**What to produce**
Leave out the pictures and output exactly the lines below from the one with "Applied to the" down to the one with "F13V beside target H107, F108 and Y145.", both of them included.

Working data: Begin

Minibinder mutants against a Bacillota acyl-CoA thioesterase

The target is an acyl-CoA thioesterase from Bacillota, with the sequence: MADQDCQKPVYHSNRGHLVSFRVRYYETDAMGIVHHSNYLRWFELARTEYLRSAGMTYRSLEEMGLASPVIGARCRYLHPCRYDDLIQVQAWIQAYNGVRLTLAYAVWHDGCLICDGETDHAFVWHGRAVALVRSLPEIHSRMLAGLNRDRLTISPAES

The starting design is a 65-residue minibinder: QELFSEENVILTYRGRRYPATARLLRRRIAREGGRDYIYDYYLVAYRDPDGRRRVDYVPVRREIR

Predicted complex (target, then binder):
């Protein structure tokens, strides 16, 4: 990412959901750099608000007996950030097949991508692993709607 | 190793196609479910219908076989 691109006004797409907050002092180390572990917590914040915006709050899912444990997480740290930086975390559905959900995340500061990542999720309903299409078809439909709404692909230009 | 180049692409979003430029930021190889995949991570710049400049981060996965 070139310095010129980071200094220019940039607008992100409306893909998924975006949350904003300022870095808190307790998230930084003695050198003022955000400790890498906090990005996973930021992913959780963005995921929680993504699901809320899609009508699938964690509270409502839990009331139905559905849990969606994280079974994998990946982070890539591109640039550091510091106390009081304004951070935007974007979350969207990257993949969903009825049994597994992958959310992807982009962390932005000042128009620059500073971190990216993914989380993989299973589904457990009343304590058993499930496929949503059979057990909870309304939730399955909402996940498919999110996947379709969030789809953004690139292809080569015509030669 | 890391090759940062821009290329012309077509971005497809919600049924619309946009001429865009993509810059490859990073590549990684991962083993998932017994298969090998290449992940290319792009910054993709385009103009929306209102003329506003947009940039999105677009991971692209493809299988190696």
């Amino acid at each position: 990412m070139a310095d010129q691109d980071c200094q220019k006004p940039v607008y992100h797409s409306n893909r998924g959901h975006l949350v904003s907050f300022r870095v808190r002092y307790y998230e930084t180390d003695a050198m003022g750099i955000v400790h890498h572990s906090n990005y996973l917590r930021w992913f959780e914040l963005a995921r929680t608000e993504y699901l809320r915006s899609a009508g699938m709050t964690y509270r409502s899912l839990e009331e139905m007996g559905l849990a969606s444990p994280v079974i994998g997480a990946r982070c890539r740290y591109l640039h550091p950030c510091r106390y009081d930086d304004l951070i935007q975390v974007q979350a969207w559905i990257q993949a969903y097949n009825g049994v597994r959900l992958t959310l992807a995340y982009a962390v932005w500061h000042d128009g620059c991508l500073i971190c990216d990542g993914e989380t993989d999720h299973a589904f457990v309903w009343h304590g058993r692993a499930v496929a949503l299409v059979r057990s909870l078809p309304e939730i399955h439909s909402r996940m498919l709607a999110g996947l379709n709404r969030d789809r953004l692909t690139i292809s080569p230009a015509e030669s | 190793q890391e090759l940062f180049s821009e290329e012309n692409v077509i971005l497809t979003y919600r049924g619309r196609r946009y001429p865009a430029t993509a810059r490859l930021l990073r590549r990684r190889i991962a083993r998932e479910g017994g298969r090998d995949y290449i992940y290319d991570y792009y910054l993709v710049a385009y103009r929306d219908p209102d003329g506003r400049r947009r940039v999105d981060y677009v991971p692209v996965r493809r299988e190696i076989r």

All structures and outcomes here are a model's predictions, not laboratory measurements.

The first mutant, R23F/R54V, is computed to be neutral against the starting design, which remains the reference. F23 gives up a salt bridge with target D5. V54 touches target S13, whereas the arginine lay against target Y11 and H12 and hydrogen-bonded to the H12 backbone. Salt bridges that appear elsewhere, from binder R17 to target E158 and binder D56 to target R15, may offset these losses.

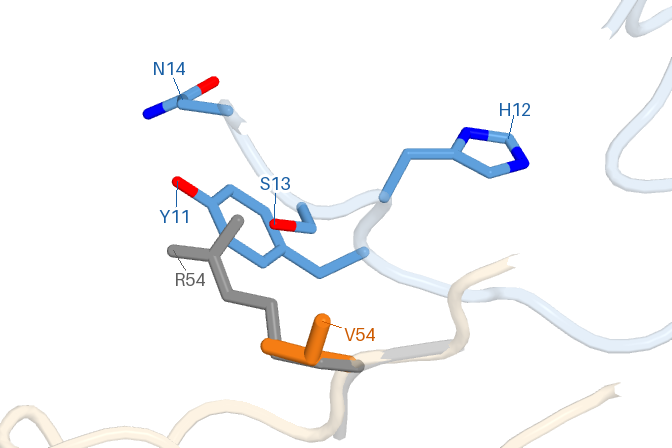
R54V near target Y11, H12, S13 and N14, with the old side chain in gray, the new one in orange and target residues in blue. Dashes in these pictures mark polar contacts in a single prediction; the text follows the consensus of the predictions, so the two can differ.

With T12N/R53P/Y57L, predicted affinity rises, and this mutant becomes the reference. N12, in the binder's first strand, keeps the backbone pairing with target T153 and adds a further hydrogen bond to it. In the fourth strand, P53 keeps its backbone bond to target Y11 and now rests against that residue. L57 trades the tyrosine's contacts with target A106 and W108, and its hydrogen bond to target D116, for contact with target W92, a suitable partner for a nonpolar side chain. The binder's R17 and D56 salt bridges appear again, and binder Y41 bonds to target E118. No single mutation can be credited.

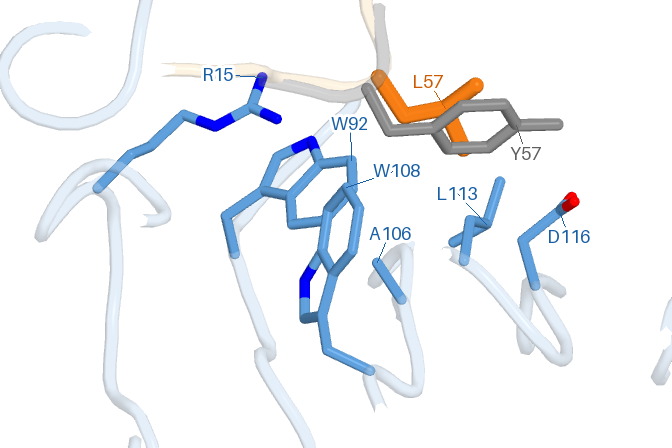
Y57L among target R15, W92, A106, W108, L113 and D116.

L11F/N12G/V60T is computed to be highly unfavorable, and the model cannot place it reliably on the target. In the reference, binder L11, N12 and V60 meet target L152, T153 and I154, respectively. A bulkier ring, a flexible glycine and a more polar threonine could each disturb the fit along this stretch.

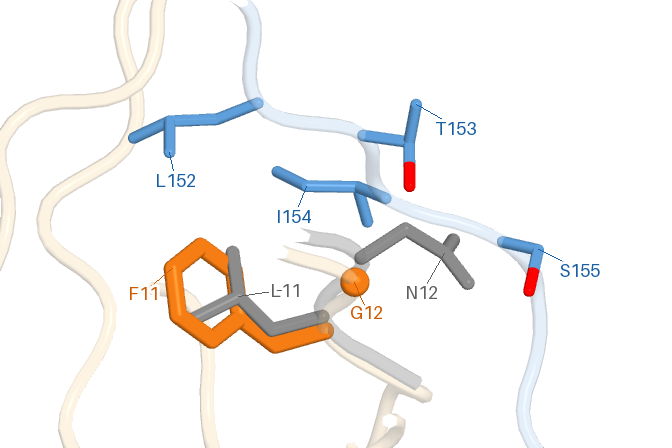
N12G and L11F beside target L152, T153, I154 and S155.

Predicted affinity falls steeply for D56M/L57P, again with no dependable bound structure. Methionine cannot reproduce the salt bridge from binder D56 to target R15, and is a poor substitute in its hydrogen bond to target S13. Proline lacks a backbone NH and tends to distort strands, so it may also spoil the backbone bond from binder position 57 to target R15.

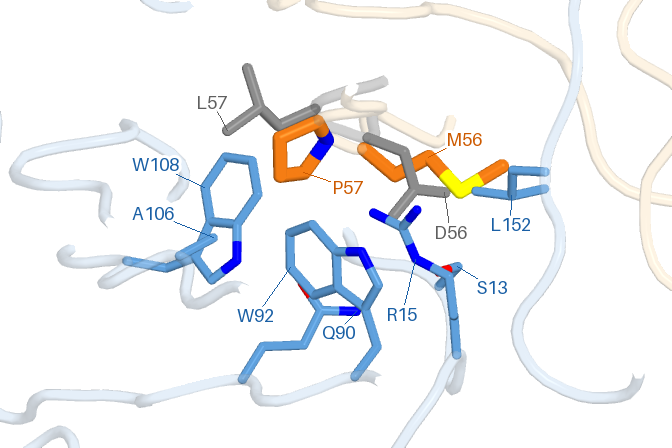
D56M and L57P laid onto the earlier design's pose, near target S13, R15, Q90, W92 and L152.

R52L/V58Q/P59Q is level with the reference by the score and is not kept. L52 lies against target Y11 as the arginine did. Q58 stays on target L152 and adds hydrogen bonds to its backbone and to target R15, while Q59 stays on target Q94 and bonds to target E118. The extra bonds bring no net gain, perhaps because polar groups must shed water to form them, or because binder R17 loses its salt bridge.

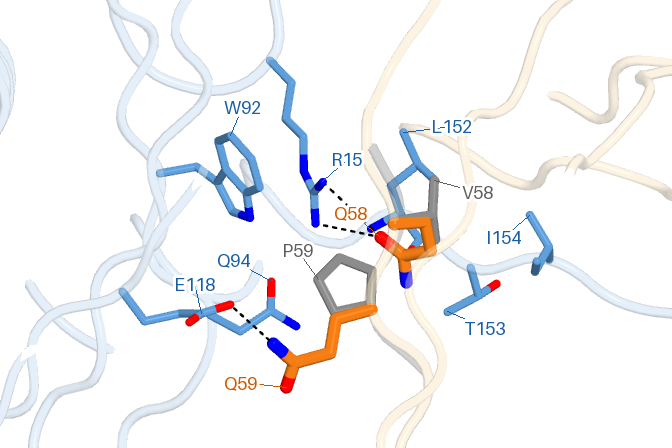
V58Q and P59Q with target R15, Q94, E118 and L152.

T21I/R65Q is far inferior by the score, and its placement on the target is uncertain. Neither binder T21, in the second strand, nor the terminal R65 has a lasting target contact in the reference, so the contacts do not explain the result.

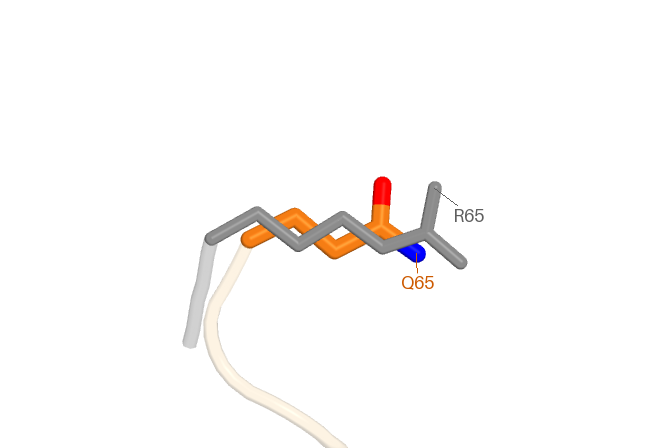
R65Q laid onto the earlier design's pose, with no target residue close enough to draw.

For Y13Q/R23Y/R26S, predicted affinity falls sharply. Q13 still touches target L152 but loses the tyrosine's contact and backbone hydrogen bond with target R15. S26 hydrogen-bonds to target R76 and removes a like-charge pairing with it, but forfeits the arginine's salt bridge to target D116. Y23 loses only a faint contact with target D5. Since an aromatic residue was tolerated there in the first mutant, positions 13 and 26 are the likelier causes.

Working data: End
Working data: Begin

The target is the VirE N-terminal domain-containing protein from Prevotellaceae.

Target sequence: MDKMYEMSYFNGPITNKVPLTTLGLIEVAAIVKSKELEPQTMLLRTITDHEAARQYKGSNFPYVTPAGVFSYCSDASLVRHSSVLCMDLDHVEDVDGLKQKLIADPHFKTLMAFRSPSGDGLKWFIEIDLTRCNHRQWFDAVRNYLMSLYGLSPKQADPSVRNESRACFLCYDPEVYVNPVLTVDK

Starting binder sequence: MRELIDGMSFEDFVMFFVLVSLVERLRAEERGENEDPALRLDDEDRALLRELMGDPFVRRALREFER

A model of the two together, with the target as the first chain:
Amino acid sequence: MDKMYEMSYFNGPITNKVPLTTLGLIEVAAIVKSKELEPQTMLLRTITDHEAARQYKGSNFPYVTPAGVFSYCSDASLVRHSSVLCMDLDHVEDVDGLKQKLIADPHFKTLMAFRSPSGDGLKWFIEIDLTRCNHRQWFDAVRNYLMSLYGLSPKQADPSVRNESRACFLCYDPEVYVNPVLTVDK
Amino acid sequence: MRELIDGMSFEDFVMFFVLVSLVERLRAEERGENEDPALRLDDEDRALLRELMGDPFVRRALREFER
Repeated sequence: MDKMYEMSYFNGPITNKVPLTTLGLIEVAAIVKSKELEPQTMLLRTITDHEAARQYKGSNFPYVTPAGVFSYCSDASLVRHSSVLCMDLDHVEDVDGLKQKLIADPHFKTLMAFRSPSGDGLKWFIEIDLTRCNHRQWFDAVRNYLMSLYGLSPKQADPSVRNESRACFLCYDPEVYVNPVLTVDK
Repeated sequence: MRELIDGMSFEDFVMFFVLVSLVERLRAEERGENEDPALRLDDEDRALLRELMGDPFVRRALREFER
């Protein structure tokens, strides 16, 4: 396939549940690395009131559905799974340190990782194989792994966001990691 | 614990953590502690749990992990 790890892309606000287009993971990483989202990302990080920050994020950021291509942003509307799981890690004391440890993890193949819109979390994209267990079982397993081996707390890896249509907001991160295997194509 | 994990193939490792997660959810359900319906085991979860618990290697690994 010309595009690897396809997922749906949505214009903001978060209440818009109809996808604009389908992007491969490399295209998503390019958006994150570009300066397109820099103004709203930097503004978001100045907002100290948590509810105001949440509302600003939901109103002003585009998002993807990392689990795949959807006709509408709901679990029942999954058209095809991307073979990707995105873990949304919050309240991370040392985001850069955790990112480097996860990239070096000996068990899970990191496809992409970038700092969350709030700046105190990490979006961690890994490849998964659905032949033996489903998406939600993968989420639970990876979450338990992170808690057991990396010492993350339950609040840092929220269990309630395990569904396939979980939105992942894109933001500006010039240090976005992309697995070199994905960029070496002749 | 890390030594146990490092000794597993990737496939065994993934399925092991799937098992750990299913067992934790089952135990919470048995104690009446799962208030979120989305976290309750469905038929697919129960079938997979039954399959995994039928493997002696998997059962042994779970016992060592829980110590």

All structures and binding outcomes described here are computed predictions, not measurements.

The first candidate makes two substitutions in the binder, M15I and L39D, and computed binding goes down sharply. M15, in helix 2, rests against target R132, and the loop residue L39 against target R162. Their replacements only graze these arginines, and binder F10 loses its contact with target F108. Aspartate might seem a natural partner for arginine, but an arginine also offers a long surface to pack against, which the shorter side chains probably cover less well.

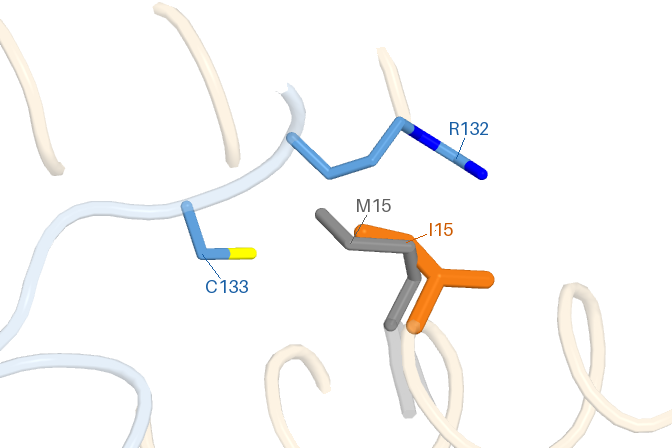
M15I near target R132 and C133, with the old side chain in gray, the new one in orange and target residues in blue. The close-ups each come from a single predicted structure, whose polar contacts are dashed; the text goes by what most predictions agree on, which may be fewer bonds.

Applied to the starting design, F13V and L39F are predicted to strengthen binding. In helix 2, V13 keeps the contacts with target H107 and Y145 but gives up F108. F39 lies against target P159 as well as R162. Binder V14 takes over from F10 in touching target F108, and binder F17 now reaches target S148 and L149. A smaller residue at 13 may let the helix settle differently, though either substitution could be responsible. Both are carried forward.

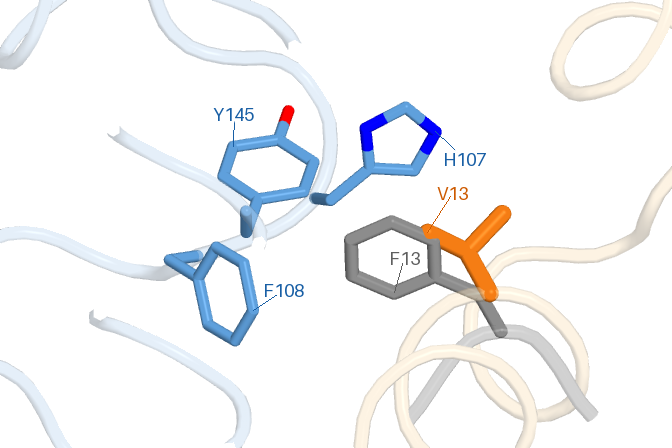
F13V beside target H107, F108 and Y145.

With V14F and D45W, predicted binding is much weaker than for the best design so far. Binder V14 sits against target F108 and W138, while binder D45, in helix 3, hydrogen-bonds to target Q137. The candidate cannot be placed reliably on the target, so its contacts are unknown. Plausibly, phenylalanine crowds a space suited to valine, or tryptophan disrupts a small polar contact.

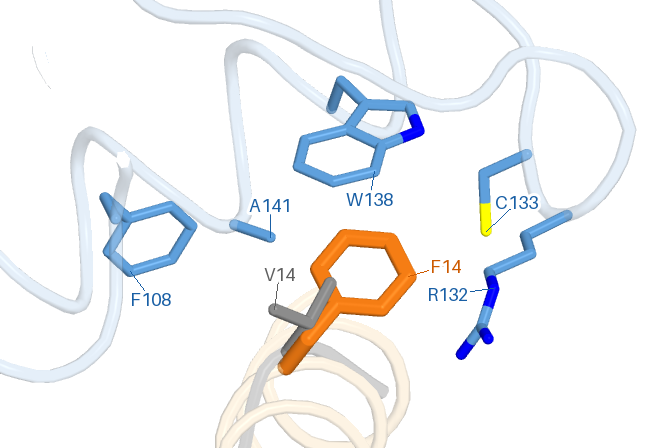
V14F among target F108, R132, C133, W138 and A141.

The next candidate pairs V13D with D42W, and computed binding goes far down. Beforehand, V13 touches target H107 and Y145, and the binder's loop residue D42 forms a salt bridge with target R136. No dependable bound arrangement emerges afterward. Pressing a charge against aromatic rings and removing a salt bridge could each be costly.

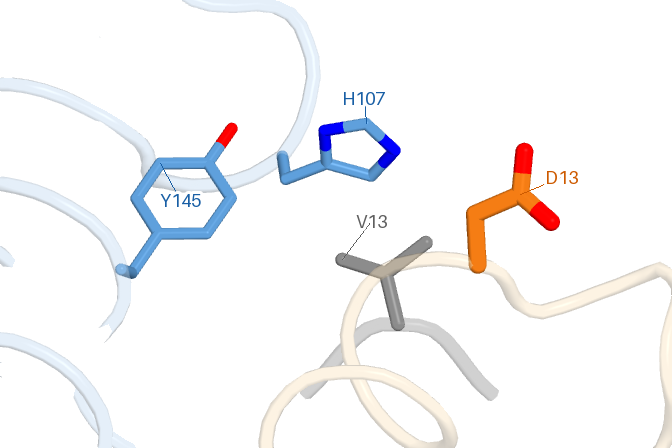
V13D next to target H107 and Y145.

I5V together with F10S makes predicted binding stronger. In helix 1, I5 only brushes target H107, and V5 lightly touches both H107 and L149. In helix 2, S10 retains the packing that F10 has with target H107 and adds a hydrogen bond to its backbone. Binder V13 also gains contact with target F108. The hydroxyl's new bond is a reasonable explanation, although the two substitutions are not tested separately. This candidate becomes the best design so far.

Working data: End

**Solution to this task**
Applied to the starting design, F13V and L39F are predicted to strengthen binding. In helix 2, V13 keeps the contacts with target H107 and Y145 but gives up F108. F39 lies against target P159 as well as R162. Binder V14 takes over from F10 in touching target F108, and binder F17 now reaches target S148 and L149. A smaller residue at 13 may let the helix settle differently, though either substitution could be responsible. Both are carried forward.

F13V beside target H107, F108 and Y145.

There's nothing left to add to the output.